== Activity ==
Search the material below for lines containing the string "affinity", and copy every one you find.

== Records shown ==
------------------------------------------------------------------------
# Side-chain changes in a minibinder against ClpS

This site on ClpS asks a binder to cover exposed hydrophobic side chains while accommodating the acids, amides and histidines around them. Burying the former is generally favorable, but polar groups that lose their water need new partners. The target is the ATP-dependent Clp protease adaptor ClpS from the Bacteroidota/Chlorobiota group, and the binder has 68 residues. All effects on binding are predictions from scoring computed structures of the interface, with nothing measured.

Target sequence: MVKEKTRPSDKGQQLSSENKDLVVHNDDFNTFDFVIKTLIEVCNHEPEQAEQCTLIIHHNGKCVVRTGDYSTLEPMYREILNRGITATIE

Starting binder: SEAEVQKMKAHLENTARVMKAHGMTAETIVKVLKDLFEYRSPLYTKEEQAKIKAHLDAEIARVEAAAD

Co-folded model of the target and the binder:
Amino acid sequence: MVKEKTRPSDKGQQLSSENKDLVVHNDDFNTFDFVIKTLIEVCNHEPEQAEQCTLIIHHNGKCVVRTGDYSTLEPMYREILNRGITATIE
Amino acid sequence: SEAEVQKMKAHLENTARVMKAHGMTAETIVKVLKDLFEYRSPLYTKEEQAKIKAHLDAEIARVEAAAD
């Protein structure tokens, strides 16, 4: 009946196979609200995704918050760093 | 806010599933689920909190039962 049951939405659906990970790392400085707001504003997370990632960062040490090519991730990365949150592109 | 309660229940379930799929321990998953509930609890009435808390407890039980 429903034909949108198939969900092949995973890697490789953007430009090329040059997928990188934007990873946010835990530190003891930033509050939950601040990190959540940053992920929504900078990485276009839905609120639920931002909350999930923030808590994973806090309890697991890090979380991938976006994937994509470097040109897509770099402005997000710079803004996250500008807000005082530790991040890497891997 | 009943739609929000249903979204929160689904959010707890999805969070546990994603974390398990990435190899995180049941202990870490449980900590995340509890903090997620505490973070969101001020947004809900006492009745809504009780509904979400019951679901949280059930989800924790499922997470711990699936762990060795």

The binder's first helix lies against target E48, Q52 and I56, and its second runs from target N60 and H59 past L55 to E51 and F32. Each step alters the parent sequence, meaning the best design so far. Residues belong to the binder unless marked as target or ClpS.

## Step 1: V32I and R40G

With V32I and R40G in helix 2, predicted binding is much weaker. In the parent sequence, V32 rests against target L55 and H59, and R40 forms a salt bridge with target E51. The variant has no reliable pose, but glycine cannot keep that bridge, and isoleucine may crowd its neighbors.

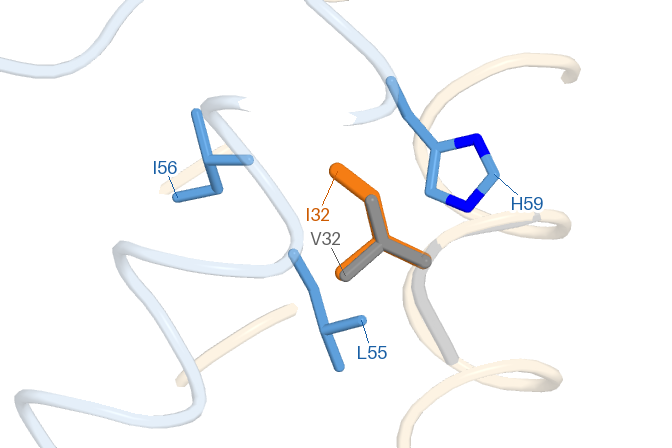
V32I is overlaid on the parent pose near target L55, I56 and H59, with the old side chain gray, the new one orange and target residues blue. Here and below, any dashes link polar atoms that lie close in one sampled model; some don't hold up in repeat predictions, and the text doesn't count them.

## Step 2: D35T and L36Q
------------------------------------------------------------------------
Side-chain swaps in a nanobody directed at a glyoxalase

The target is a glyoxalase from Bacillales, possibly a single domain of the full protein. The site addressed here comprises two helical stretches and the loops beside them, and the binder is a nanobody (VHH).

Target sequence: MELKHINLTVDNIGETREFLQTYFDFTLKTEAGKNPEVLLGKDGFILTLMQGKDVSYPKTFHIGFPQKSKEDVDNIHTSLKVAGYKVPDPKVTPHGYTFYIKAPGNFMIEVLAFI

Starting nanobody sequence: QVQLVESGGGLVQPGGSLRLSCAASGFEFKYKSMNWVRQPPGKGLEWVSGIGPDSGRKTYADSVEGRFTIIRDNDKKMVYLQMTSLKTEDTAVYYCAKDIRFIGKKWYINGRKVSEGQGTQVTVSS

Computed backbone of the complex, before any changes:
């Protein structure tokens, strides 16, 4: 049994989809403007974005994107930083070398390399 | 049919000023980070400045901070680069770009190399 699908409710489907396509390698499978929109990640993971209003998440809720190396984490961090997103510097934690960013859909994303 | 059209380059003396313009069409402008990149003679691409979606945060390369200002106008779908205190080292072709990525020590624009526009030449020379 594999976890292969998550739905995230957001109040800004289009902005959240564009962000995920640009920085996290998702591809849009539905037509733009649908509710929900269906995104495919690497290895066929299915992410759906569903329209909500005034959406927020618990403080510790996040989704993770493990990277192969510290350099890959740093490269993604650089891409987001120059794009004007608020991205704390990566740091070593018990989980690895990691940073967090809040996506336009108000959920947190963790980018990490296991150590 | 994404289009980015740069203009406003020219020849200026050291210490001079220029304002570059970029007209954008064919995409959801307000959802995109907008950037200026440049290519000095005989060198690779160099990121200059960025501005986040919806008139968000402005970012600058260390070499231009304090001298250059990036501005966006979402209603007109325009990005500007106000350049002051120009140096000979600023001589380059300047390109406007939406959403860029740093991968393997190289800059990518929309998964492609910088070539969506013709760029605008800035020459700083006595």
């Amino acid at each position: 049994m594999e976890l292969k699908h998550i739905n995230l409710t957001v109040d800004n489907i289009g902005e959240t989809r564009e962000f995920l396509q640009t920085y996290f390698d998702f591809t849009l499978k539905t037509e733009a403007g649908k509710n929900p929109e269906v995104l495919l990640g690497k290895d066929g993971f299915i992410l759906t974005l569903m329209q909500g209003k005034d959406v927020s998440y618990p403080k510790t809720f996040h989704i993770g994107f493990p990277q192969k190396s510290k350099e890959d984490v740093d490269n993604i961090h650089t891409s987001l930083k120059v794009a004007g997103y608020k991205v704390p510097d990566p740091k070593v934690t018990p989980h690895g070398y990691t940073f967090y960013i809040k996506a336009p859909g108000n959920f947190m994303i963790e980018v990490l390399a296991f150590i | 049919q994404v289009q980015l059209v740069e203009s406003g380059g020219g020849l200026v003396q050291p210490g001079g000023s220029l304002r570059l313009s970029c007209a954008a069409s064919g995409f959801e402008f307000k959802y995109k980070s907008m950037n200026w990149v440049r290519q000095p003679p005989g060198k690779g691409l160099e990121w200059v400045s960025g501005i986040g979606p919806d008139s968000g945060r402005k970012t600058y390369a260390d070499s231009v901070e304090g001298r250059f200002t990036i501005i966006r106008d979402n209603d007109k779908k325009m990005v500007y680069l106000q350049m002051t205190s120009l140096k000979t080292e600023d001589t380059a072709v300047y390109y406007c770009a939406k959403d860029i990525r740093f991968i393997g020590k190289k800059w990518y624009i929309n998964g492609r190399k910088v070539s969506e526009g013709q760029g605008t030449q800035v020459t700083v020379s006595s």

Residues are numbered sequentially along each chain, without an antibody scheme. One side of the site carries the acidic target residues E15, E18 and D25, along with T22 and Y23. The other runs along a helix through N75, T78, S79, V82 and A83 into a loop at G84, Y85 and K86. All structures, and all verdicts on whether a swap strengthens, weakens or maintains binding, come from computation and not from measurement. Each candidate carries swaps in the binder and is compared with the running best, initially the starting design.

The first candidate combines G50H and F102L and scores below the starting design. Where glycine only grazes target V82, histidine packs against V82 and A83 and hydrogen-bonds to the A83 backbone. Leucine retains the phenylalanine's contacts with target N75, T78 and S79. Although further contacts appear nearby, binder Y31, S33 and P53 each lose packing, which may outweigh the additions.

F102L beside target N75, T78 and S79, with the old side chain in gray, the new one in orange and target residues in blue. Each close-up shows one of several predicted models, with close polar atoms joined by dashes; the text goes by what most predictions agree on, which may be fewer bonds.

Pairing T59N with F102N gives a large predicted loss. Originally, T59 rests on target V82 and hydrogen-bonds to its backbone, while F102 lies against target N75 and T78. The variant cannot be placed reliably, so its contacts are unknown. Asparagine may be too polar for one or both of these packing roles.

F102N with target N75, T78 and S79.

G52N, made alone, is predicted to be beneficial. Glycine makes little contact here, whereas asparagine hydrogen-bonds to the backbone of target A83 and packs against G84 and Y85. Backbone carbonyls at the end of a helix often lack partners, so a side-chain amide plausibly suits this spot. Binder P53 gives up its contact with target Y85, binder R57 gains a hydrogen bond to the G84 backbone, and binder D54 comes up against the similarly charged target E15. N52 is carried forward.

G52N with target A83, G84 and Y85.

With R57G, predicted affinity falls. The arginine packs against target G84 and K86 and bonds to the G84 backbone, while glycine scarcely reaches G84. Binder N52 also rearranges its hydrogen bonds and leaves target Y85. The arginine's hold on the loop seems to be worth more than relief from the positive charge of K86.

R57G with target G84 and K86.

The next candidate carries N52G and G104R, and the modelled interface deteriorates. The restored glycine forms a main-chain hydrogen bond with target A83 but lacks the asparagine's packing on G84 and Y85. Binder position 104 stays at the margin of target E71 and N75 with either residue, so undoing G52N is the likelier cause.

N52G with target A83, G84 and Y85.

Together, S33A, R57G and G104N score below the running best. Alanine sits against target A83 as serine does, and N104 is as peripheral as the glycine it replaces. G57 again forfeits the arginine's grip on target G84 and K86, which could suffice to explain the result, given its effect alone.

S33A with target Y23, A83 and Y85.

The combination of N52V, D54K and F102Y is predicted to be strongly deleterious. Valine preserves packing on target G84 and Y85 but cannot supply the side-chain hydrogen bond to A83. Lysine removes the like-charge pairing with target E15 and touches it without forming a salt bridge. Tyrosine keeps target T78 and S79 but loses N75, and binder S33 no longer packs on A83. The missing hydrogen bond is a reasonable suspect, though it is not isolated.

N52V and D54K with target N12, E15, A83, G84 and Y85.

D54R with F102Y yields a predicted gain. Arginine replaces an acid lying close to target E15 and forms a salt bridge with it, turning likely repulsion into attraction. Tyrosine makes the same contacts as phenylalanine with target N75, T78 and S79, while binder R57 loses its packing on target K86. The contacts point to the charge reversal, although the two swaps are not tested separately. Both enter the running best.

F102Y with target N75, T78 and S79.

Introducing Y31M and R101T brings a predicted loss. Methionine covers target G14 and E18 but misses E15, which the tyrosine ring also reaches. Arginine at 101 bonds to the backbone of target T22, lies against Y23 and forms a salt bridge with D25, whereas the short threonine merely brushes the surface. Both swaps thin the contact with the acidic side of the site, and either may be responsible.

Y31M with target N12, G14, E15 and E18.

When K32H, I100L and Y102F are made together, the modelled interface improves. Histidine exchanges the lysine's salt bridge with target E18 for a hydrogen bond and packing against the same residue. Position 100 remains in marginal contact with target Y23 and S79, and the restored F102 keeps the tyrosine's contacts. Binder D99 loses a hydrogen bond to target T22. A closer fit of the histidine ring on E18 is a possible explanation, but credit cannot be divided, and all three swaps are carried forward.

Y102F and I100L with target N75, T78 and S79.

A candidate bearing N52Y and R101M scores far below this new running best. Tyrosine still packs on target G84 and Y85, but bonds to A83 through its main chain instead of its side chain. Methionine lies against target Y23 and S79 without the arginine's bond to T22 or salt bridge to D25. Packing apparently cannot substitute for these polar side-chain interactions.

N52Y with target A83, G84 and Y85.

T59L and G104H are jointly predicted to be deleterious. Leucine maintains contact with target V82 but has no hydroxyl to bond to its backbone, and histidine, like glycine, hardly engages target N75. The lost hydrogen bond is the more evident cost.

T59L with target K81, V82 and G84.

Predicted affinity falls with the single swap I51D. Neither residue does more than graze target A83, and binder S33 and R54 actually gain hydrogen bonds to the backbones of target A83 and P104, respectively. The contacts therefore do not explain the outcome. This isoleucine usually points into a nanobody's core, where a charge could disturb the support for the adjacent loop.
------------------------------------------------------------------------
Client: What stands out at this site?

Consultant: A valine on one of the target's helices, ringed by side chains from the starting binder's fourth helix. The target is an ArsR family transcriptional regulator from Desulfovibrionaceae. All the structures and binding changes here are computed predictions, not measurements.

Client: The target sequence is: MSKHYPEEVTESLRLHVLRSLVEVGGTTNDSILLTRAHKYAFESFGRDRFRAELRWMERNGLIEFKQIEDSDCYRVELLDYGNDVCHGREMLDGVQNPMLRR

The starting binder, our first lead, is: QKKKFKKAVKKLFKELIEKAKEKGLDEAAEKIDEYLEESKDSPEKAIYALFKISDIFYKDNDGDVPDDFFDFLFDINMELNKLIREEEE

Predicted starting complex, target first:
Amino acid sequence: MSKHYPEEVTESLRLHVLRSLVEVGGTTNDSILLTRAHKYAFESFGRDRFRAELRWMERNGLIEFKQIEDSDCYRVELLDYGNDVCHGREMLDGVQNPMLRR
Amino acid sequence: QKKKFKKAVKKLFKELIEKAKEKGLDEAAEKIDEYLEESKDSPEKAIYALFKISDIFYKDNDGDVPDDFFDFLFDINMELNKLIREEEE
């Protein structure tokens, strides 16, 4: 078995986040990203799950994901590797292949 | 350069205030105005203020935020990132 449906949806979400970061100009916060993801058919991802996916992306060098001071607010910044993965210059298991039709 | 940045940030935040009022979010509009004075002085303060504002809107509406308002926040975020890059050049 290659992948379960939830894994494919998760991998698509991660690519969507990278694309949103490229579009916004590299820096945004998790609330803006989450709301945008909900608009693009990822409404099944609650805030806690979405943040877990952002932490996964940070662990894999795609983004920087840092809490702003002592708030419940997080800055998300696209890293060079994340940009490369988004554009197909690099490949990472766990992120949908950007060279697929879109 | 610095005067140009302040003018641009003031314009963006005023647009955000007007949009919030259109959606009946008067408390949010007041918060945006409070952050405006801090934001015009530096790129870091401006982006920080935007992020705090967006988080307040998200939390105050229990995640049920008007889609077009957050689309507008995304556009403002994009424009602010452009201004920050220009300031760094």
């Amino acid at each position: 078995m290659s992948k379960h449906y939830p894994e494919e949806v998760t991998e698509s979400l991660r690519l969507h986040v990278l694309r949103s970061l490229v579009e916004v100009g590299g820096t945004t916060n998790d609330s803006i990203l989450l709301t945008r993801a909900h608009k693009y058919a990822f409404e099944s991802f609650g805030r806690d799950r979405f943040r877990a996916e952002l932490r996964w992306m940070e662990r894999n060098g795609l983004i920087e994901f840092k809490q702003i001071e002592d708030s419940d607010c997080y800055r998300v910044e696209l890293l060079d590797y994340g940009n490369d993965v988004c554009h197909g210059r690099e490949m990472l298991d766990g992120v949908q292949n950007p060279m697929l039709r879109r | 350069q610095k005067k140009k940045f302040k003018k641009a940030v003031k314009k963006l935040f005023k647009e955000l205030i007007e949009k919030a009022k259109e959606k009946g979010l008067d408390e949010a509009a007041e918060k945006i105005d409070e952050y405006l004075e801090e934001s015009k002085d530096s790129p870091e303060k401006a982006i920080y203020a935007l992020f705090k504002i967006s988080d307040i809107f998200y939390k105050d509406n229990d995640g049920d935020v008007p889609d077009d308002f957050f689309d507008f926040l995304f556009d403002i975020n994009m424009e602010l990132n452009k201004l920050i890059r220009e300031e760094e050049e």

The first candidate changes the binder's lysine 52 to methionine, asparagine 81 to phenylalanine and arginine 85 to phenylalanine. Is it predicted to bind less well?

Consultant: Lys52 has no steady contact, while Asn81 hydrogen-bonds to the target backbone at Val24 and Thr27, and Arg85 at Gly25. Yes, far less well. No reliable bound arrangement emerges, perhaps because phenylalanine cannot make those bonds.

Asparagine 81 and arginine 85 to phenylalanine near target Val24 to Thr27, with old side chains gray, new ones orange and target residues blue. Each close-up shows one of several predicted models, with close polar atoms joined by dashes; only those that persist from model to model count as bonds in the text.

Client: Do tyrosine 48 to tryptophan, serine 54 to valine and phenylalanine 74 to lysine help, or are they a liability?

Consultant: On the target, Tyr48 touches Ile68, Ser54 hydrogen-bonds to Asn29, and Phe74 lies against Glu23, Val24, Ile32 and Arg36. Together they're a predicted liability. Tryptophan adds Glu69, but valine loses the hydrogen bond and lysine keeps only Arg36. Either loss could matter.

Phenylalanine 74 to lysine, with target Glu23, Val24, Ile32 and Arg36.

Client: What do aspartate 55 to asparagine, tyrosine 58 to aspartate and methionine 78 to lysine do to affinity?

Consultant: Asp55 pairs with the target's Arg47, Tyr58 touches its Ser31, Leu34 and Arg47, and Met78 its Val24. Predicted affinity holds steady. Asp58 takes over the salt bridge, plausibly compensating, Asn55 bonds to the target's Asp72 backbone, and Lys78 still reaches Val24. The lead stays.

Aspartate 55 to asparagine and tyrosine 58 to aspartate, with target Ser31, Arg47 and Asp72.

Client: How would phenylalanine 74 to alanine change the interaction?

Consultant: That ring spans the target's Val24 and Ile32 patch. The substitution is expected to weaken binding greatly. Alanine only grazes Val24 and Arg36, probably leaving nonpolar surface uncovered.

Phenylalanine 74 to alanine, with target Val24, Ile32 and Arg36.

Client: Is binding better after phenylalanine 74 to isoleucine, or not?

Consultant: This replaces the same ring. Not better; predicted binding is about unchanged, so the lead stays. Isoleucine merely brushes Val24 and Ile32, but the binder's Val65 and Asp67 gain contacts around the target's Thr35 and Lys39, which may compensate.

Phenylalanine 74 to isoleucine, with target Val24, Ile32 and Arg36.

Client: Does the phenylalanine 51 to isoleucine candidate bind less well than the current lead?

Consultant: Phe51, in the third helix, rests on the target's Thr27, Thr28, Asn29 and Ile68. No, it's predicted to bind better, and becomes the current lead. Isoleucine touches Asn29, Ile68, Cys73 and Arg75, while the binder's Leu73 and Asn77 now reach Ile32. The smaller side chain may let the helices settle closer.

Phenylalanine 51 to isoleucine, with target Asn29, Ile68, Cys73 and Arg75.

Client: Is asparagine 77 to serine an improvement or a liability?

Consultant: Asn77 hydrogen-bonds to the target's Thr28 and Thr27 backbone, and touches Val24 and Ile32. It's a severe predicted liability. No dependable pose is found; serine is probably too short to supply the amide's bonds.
------------------------------------------------------------------------
== Output for this exercise ==
With R57G, predicted affinity falls. The arginine packs against target G84 and K86 and bonds to the G84 backbone, while glycine scarcely reaches G84. Binder N52 also rearranges its hydrogen bonds and leaves target Y85. The arginine's hold on the loop seems to be worth more than relief from the positive charge of K86.
Predicted affinity falls with the single swap I51D. Neither residue does more than graze target A83, and binder S33 and R54 actually gain hydrogen bonds to the backbones of target A83 and P104, respectively. The contacts therefore do not explain the outcome. This isoleucine usually points into a nanobody's core, where a charge could disturb the support for the adjacent loop.
Client: What do aspartate 55 to asparagine, tyrosine 58 to aspartate and methionine 78 to lysine do to affinity?
Consultant: Asp55 pairs with the target's Arg47, Tyr58 touches its Ser31, Leu34 and Arg47, and Met78 its Val24. Predicted affinity holds steady. Asp58 takes over the salt bridge, plausibly compensating, Asn55 bonds to the target's Asp72 backbone, and Lys78 still reaches Val24. The lead stays.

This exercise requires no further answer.